A possible explanation for the increased Slc29a3 transcription is that centromeric CTCF-bs may exert a CTCF-mediated repressive effect, given the limited evidence that CTCF itself can act as a repressor. However, in this case, the distant sites are located much further from the Slc29a3 promoter than in documented examples of CTCF-mediated repression, and the observed effects in other tissues do not fully support this mechanism. Therefore, we find insufficient evidence for a CTCF repression model in this context.

In the cerebellum, we observed a significant reduction of the Cdh23 expression. There are two known mechanisms of gene silencing caused by TAD boundary disruption: disconnection of the promoter from the regulatory element and spreading of heterochromatin. We did not find any obvious candidate element with an enhancer signature that changes contact frequency with Cdh23 promoter upon TAD disruption.

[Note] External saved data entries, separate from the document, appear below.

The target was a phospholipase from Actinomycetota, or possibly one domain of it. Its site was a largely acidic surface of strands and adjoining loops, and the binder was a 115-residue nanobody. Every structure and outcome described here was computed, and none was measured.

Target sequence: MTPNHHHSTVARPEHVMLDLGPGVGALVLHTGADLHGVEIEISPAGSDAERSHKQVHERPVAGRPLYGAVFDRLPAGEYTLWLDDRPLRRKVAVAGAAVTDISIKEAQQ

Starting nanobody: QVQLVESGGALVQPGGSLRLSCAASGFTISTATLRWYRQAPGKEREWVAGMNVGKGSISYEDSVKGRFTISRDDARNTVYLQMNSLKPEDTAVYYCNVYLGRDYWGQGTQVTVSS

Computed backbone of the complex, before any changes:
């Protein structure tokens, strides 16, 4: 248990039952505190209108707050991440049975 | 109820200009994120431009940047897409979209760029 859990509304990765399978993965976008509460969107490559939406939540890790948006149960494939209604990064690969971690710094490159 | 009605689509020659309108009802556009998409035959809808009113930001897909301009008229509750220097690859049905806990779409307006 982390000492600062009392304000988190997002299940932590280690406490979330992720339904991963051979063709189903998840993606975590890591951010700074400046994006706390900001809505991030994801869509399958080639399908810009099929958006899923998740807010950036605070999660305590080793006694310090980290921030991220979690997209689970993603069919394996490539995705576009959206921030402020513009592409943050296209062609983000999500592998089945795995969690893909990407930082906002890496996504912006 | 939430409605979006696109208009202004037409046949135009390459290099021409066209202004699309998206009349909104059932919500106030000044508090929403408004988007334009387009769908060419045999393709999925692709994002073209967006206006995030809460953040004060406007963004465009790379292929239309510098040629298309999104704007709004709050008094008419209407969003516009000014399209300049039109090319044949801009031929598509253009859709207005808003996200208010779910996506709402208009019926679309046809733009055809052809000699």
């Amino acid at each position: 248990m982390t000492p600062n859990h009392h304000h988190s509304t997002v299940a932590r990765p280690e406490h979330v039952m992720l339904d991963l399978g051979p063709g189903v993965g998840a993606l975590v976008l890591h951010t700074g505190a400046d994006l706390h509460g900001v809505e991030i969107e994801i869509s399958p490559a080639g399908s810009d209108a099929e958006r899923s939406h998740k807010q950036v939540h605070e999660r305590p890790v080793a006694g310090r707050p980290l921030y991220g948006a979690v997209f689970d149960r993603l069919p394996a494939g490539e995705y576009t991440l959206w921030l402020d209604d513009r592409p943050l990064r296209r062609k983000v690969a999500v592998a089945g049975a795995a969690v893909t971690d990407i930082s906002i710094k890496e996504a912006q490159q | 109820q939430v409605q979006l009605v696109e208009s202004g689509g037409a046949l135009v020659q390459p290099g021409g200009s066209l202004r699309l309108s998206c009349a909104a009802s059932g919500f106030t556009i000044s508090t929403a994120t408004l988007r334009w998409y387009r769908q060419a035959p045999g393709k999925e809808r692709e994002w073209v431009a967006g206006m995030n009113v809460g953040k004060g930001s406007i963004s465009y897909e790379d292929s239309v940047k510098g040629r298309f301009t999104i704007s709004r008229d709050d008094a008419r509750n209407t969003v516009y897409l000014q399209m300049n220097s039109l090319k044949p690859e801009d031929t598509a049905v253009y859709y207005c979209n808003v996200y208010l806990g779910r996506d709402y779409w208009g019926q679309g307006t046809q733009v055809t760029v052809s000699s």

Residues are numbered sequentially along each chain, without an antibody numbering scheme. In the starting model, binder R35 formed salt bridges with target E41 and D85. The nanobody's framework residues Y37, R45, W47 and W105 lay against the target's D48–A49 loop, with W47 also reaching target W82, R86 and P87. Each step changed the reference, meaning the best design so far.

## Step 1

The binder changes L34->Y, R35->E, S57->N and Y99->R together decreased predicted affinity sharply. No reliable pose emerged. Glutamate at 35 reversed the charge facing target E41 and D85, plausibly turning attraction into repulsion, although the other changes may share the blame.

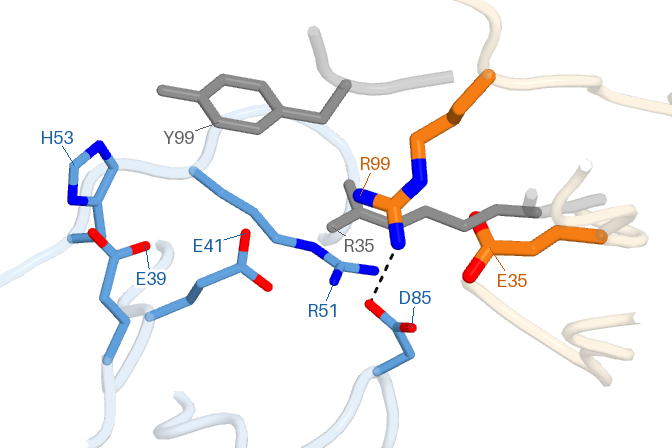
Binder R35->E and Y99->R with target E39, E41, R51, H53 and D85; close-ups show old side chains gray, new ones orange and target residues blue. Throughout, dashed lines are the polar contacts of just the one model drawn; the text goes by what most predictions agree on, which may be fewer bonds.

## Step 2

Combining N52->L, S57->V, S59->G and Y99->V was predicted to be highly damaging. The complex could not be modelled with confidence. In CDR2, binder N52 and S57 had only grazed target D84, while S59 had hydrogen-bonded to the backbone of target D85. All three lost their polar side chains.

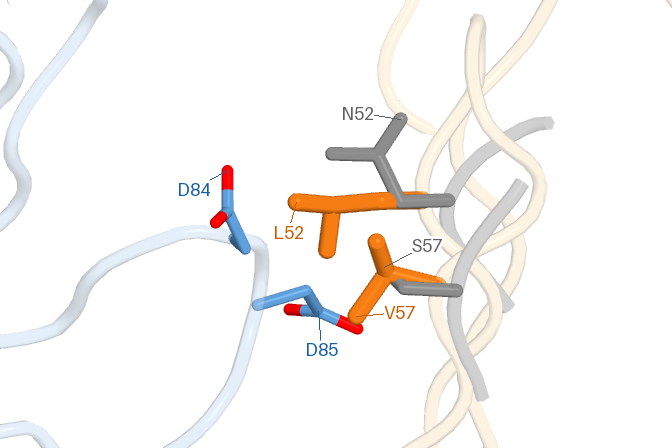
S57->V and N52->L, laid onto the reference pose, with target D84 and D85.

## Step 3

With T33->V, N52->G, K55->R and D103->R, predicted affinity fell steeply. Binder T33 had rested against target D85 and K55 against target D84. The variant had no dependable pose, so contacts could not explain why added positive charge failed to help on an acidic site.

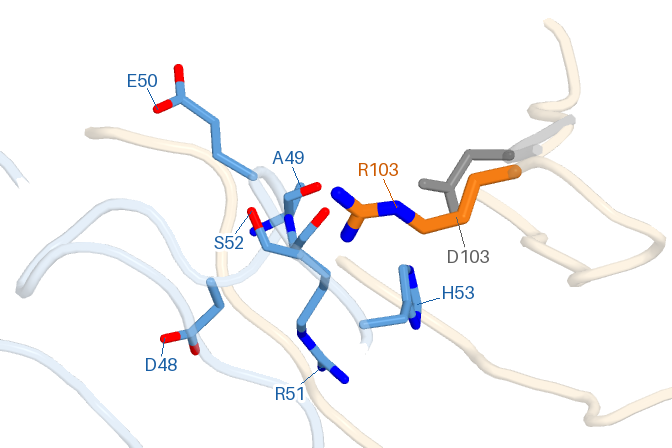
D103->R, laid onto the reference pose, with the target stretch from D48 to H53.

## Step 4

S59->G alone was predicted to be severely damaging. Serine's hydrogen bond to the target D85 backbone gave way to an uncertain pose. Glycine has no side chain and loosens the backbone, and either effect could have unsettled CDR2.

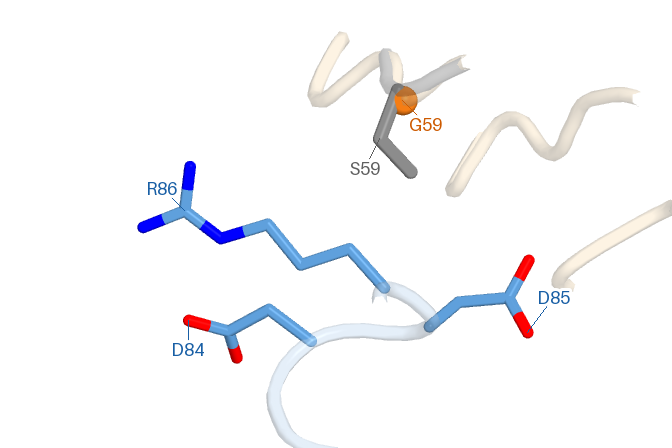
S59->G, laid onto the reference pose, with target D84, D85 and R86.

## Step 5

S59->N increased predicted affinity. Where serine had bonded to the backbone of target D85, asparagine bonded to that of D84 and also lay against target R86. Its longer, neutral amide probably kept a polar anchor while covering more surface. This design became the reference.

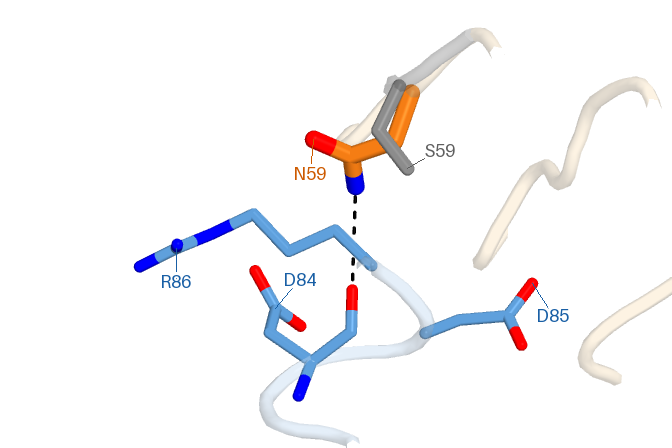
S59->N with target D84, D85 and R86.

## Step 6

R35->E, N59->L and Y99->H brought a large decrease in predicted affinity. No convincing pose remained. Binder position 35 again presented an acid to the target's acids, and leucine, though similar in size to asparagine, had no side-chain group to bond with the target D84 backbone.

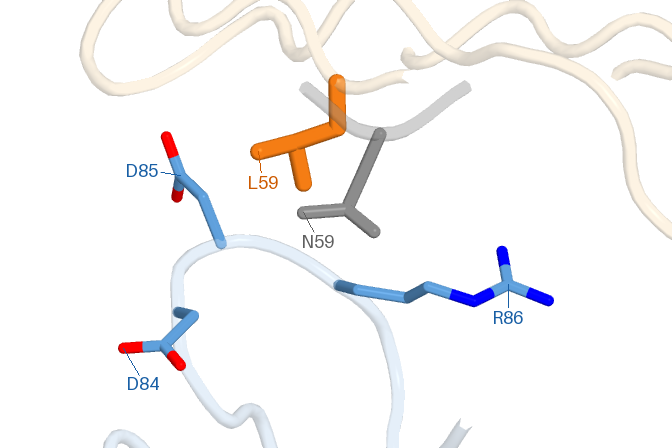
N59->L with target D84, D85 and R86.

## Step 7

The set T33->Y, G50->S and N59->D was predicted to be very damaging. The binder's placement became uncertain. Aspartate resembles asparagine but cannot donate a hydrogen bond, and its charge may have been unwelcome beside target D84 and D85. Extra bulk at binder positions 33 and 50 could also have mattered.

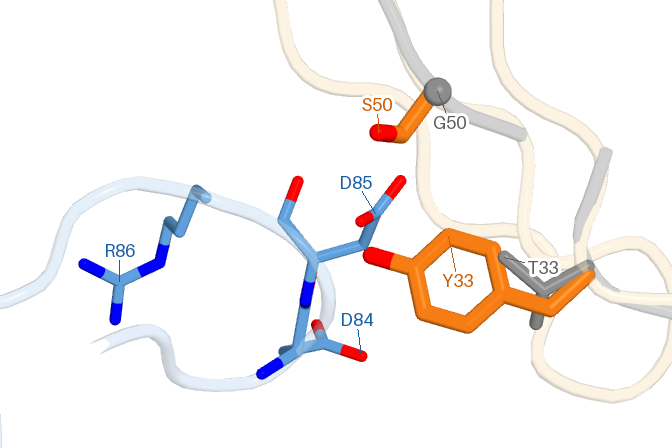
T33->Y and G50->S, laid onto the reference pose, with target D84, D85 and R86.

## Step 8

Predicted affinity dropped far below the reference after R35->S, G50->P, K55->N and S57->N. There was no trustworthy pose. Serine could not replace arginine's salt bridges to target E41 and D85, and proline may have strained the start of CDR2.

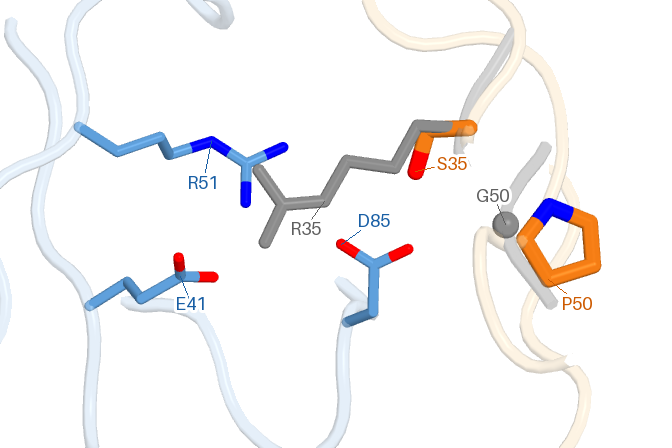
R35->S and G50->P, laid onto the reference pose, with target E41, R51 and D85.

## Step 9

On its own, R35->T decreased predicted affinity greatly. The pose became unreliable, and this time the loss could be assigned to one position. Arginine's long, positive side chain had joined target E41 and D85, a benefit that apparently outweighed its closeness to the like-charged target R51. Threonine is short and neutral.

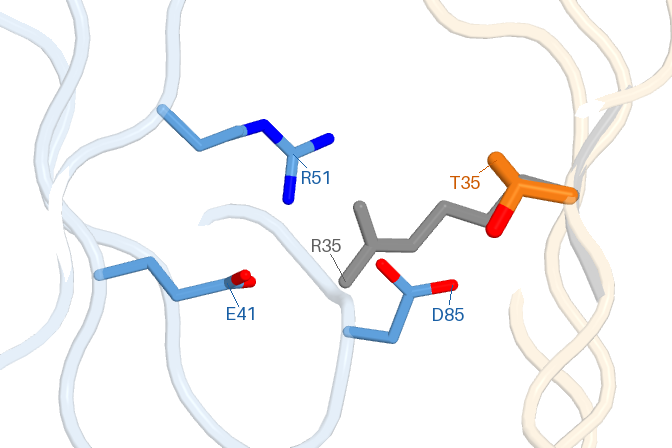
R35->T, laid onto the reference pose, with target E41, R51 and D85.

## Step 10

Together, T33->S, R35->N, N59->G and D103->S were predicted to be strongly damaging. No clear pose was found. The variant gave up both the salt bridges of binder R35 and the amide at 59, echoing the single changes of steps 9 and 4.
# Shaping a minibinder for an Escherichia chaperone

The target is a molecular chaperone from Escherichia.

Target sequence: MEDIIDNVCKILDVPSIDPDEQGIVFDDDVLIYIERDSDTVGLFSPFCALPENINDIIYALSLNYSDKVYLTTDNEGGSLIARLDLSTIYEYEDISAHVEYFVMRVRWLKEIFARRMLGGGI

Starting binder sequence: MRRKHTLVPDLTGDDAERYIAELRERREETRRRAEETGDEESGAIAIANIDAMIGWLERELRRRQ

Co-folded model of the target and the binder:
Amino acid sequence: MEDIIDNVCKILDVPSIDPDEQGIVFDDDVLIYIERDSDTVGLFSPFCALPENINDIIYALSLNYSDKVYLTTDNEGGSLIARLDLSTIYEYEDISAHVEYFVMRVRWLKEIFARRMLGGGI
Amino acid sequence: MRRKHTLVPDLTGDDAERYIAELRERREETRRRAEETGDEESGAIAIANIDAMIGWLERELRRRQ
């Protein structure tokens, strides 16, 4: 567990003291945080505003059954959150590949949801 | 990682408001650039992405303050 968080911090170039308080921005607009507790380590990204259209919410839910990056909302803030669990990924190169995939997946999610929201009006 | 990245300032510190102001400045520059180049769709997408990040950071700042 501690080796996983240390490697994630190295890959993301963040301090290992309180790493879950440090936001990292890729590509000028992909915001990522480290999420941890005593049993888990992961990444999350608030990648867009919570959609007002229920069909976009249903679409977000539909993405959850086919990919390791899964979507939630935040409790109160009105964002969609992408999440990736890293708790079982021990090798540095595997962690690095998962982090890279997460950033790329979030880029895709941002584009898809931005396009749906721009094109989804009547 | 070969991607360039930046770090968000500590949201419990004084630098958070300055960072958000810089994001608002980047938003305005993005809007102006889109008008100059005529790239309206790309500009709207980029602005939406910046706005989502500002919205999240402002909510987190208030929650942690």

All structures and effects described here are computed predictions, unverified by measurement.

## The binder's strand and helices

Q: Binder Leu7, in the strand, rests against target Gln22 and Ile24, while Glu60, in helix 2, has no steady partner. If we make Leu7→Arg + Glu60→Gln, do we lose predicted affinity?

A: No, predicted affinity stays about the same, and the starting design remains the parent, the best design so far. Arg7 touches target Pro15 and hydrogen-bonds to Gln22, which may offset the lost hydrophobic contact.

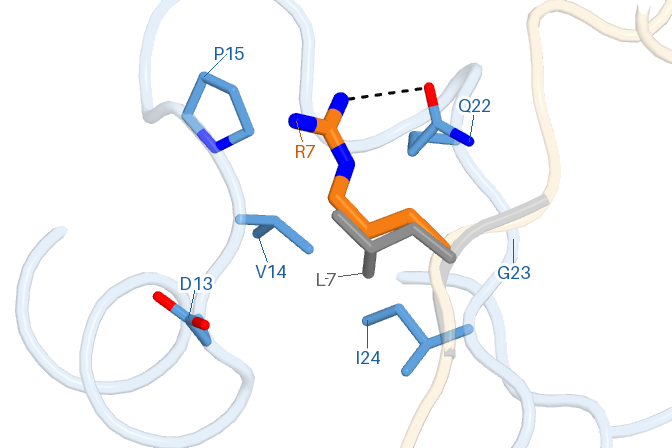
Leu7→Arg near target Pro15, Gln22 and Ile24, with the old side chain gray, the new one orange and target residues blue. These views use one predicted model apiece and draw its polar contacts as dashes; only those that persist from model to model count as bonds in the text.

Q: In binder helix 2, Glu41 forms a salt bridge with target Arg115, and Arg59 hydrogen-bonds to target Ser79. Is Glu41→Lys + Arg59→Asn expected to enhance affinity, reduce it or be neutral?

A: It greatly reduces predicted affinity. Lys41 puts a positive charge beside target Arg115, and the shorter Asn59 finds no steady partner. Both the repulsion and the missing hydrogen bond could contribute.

As shown by Hi-C experiments, the disruption of the TAD boundary led to the emergence of ectopic long-range interactions between the Cdh23 gene body and Unc5b TAD distal boundary. Noteworthy that these loops are observed only for tissues where Cdh23 is expressed (for cerebellum and kidney, but not for the liver). We speculate that these novel interactions may be associated with the propagation of polycomb-mediated chromatin states (H3K27me3), which are known to form analogous loops in neural tissue [68]. This mechanism could potentially account for the downregulation of Cdh23 in the cerebellum. However, we did not detect any repressive chromatin marks at the anchors of the newly identified Cdh23 loop (Fig. 3F).

Among the genes we examined, Psap showed the most intriguing behavior. Although it is the farthest from the mutated TAD boundary, Psap is down-regulated in the kidney and up-regulated in the liver of animals with two deleted CTCF-bs. By contrast, its expression is normal on the allele lacking four CTCF-bs. Interestingly, this pattern closely mirrors that of Slc29a3. A similar shift may also occur for Vsir and Sgpl1 in the kidney, liver, and olfactory bulb. These pronounced, non-linear differences between the two-site and four-site deletions are puzzling, yet our cHi-C maps provide no direct mechanistic explanation. Finally, the changes observed for Unc5b and Sgpl1 in the bladder, and for Cdh23 in the olfactory bulb, remain unexplained with the data currently available.

In general, changes in gene expression tend to be opposite to their baseline activity level in a given tissue. Thus, in cases where expression levels change, active genes typically decrease their expression, while repressed genes show an increase.